I was not at all impressed with this, and even contemplated writing to our MP, although obviously he has got nothing whatsoever to do with the efficiency or otherwise of hospitals on the other side of the country. If he were a half decent MP he would go and find the MP for York and beat him up in the toilets at coffee time, but he is not that proactive, and probably a bit weedy for fisticuffs into the bargain.

I contented myself with grumbling and scowling, but on the whole being pleased that Number One Daughter was neither dead nor having sharp knives poked into her. Once those two outcomes are eliminated, everything remaining has got to be a good result.

Mark left me to flap about the kitchen and spent the day tiddling about with his shed construction. This has come on very impressively, and he has made himself a workbench. In another few days he will be able to move everything in to it and demolish his old shed, after which time we will be able to started constructing the longed-for conservatory.

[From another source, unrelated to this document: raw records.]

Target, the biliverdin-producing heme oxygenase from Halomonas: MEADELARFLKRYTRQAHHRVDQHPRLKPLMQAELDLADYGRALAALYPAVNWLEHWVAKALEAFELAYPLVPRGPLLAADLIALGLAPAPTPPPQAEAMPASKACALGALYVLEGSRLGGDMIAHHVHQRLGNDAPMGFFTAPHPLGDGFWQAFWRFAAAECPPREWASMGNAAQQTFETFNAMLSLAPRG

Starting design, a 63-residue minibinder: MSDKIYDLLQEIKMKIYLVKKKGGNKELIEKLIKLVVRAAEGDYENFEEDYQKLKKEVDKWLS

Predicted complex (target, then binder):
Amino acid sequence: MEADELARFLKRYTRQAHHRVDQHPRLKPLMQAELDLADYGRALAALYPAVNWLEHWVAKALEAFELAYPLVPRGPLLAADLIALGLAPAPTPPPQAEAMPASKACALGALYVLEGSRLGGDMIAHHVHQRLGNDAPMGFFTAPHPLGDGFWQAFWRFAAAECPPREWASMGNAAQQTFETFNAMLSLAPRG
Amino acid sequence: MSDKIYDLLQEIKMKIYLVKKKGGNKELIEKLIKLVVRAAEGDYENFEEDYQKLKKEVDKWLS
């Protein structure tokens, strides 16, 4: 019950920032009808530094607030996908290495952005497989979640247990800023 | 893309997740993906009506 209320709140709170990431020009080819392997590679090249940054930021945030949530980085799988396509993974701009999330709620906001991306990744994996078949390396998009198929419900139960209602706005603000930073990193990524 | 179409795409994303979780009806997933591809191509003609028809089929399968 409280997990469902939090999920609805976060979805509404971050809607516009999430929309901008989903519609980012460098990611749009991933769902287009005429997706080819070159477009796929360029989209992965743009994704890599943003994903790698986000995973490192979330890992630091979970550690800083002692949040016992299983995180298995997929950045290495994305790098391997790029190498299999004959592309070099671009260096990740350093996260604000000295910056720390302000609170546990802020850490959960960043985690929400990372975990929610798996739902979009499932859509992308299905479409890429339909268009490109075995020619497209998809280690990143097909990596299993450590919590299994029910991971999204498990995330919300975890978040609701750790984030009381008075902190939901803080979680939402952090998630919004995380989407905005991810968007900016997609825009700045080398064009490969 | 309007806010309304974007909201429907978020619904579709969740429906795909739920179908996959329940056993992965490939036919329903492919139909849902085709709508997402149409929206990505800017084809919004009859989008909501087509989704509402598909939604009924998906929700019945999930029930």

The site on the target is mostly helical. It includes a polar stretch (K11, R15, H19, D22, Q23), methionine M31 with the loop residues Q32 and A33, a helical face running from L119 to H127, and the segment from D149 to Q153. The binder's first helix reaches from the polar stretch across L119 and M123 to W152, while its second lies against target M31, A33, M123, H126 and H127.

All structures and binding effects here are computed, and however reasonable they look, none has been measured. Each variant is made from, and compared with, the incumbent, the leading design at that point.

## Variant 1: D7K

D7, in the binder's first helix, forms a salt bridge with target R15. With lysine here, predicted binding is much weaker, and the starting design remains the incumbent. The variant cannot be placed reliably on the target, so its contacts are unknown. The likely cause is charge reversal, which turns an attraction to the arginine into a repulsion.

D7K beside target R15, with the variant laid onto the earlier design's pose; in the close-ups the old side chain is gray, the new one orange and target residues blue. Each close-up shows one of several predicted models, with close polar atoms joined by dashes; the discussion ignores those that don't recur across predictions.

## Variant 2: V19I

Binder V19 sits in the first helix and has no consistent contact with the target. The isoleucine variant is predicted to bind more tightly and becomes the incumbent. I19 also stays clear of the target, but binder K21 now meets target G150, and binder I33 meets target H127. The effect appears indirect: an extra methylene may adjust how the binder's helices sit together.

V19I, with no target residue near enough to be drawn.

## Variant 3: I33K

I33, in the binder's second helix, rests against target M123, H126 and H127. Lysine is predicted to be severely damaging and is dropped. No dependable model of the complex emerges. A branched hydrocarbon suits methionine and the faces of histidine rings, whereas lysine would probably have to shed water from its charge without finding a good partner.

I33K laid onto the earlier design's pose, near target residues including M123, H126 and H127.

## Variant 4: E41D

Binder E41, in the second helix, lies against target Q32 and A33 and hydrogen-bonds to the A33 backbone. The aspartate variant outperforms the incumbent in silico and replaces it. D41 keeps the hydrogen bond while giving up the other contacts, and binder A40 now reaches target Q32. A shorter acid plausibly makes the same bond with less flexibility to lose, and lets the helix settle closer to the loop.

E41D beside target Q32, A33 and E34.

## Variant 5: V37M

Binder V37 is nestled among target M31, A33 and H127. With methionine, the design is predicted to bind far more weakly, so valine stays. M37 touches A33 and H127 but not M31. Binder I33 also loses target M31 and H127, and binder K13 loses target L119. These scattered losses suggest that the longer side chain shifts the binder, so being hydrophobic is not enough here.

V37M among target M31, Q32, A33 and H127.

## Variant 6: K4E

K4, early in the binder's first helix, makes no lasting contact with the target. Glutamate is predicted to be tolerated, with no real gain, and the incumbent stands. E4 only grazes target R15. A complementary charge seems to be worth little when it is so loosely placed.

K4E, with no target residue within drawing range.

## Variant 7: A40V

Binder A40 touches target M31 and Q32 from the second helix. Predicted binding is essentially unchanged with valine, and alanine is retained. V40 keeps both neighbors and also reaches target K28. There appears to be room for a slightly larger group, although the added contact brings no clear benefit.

It might not be done for Christmas. I am not letting this treacherous thought intrude on my conscious worrying.

The picture shows the new chimney.

The shed did not really need a chimney, as such, because it doesn’t have a fire in it.

When we had a gap in the top corner of the roof, left over from not having enough shingles, Mark said that he would build a chimney to fill it.

We thought that we would make it just like the one on the pretend roof on the camper van.

This is what is shown in the picture.

We are so pleased with it that we are going to build a little fireplace in the yard anyway, so that we can light fires outside when we are feeling especially wasteful.

It will help to warm the Thinking Shed as well.